Recommendations Email Generation Pipeline

Problem

Each user from the marketplace of 10 millions users has an individual set of products recommended to purchase. Actual an up-to date data on products recommended to purchase have to be collected, stored delivered to each user in “Resources you may like” (RYML) email. The way to generate RYML emails with the relevant content and send them to users on a regular basis have to be developed.

Goals and challenges

  • Gather actual an up-to date lists of products recommended to purchase for each user
  • This data have to be stored and then delivered to all subscribed users via email “Resources you may like” (RYML) on a regular basis basis
  • Delegate email creating and sending sequences function to email sending service
  • Maintain business logic of getting recommended data and providing it to the email sending service

How Wise Engineering helped

Recommendations Email Generation Pipeline solution was developed. It allows us to gather accurate information about products recommended for purchase for each user and store this info afterward for a needed period of time.

Results

  • Information about recommended products is being accurately collected
  • Email Pipeline solution gives an ability to transfer collected information regards 10 million users to the email sending service within only 5 hours
  • Email sending service gets the information if particular user has any recommended products, list of recommended products if there are any and can easily send that list in email messages on a regular basis

Background

There is a marketplace with the 10 million users and each user has specific products that are recommended for purchase. This information has to be collected and delivered to the user on a regular basis.

Implementation process

To begin with, we focused on how to orchestrate composition of microservices and queue to extract products recommendations data. Next, we’ve evaluated options of transforming this data into a format that is readable for third-party services. Afterward, we’ve designed a way how to load this data has to email sending service.

The following tools and techniques were applied to achieve those goals:

  1. PHP script to go over all users to group them and chunk by task type (has recommendation or not). After that, put user IDs chunk into queue.
  2. PHP workers to process queue with user’s ID data and get recommendations for each of them.
  3. Elixir Graph API application to expose data on recommended products to PHP workers. Next, process products recommendation data and apply some internal rules and limitation on it.
  4. Python REST API application to generate product recommendation data for particular user ID on demand.

Solution

We came up with the solution and called it “Email Pipeline”. It starts with running PHP script to go over all users and create a bunch of async tasks. Each task contains information about:

  • user IDs that should be processed
  • what kind of operation needs to be done

It may happen that some users do not have any recommendations. In this case, we have to clean up their data on the third party email service. Rest of them should be updated with new recommendations data. This diversification happens on the fly and groups users based on the type of task.

Tasks creation process also has time ramp up feature. Task processing job is pretty heavy and time costly operation.
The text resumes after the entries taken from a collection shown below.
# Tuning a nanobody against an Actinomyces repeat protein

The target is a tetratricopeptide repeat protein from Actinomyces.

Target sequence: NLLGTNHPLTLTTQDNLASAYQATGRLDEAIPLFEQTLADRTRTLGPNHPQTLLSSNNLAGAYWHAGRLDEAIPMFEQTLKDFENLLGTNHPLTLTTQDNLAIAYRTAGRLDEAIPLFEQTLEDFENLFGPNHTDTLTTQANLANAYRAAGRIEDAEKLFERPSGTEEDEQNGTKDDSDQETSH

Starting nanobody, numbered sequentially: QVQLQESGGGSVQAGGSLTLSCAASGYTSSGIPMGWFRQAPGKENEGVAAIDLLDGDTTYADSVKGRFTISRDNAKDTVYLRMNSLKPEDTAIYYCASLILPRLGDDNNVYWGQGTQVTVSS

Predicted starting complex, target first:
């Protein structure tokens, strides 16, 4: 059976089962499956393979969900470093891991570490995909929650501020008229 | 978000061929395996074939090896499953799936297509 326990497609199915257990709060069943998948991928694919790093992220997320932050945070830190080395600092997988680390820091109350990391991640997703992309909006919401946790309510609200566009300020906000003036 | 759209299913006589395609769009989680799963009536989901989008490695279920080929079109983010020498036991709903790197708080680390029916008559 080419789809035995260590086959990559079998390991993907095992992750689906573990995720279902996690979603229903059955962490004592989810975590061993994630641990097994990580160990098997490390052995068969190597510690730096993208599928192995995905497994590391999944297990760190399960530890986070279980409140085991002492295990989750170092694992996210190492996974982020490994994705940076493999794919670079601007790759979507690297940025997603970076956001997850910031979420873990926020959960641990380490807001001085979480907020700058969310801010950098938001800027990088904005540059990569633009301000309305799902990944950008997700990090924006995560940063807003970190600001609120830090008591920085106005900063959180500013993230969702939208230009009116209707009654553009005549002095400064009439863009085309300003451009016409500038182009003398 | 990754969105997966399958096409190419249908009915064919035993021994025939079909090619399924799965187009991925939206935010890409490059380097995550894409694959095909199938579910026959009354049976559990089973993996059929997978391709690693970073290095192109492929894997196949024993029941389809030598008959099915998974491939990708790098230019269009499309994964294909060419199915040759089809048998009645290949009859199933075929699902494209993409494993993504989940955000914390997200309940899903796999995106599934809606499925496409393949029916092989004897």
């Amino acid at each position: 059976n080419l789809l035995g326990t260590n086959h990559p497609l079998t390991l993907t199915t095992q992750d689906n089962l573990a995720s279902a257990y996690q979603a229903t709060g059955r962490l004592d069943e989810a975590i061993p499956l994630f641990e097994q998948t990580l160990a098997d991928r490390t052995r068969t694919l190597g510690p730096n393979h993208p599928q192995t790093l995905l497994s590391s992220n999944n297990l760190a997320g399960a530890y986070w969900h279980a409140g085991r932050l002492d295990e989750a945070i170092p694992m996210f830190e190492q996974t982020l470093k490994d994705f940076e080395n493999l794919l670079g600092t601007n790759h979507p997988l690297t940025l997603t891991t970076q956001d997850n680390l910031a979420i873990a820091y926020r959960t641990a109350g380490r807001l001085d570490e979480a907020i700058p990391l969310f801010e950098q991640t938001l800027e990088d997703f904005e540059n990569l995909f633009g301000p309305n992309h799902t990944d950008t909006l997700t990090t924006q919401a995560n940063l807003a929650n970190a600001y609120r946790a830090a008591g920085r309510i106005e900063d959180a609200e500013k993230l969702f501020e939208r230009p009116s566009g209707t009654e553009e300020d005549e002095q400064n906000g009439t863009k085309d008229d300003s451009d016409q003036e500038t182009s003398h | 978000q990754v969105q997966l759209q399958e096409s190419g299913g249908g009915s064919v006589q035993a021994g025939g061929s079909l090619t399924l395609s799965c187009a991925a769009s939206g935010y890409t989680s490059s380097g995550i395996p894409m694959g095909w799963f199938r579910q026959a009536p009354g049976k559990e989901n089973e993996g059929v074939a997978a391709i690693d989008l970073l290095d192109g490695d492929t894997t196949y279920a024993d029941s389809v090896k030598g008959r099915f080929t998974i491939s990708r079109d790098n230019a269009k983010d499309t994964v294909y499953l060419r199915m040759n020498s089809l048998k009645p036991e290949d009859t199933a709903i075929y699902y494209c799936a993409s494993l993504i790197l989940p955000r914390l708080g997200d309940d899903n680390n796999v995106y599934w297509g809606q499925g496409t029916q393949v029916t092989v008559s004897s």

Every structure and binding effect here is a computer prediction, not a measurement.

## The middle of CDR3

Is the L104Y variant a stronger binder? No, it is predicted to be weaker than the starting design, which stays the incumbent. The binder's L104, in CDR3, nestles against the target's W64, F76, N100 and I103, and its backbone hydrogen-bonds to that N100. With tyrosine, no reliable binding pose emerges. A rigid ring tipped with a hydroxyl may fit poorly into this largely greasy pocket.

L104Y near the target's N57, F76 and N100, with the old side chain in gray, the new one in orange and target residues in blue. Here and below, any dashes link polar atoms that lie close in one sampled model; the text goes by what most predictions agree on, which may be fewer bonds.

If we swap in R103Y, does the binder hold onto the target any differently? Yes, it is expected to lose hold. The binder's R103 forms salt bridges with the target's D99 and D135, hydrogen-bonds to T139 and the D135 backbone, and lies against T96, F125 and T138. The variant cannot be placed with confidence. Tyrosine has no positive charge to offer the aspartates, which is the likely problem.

To mitigate that, pipeline services run on Kubernetees cluster with autoscaling depending on their load. So to make sure that autoscaler has enough time to ramp up the cluster size we create tasks with rump up time. We increase the rate of tasks being created in 1 hour. After that time we spawn tasks as fast as we can as all services are scaled and ready to process increased load created by task processing jobs.

While tasks are being created, workers start to pick them up and process. The process starts with defining the type of the task. In case, user doesn’t have any recommendations, it goes straight to third-party email service and null recommendation data for this user. If the user has products recommendations data, then we need to fetch it first

To fetch this data we call Elixir Graph API service which represents some kind of middleware between tasks or frontend and recommendation storage in our case. Recommended products data itself is stored in non-precalculated state hold by Python microservice. This service can multiply matrices on the fly and calculate scores for possible product recommendations and return the data to the caller. After Graph API called and received data from Python microservice, data needs to be processed and cleaned up as this service just keeps the list of recommended products and doesn’t know anything about the user. Clean up process means removing items that were bought by a user already or were wishlisted, added to the cart or even seen somewhere else on the site. This information is accessible by Graph API so we can easily clean recommendations we don’t want to be served to the user next time.

We now have information about the set of products recommended to each user in the task, regardless whether it is nulled data or new recommendations. The only step left - transfer this data to a third-party email sending service. We will use API of third-party email sending service to perform this.

As a results, email sending service has the information if particular user has any recommended products, list of recommended products if there are any and can easily send that list in email messages on a regular basis.

Results

Recommended Products emails generation pipeline gives the ability to transfer collected information about relevant recommended products concerning 10 million users to the email sending service in 5 hours. This allows us to send “Resources You May Like” emails on a daily basis. All tasks that are related to emails composing have been delegated to 3rd party email sending service. This gives us an opportunity to send emails to all the users in one click after the info on recommended products has been imported.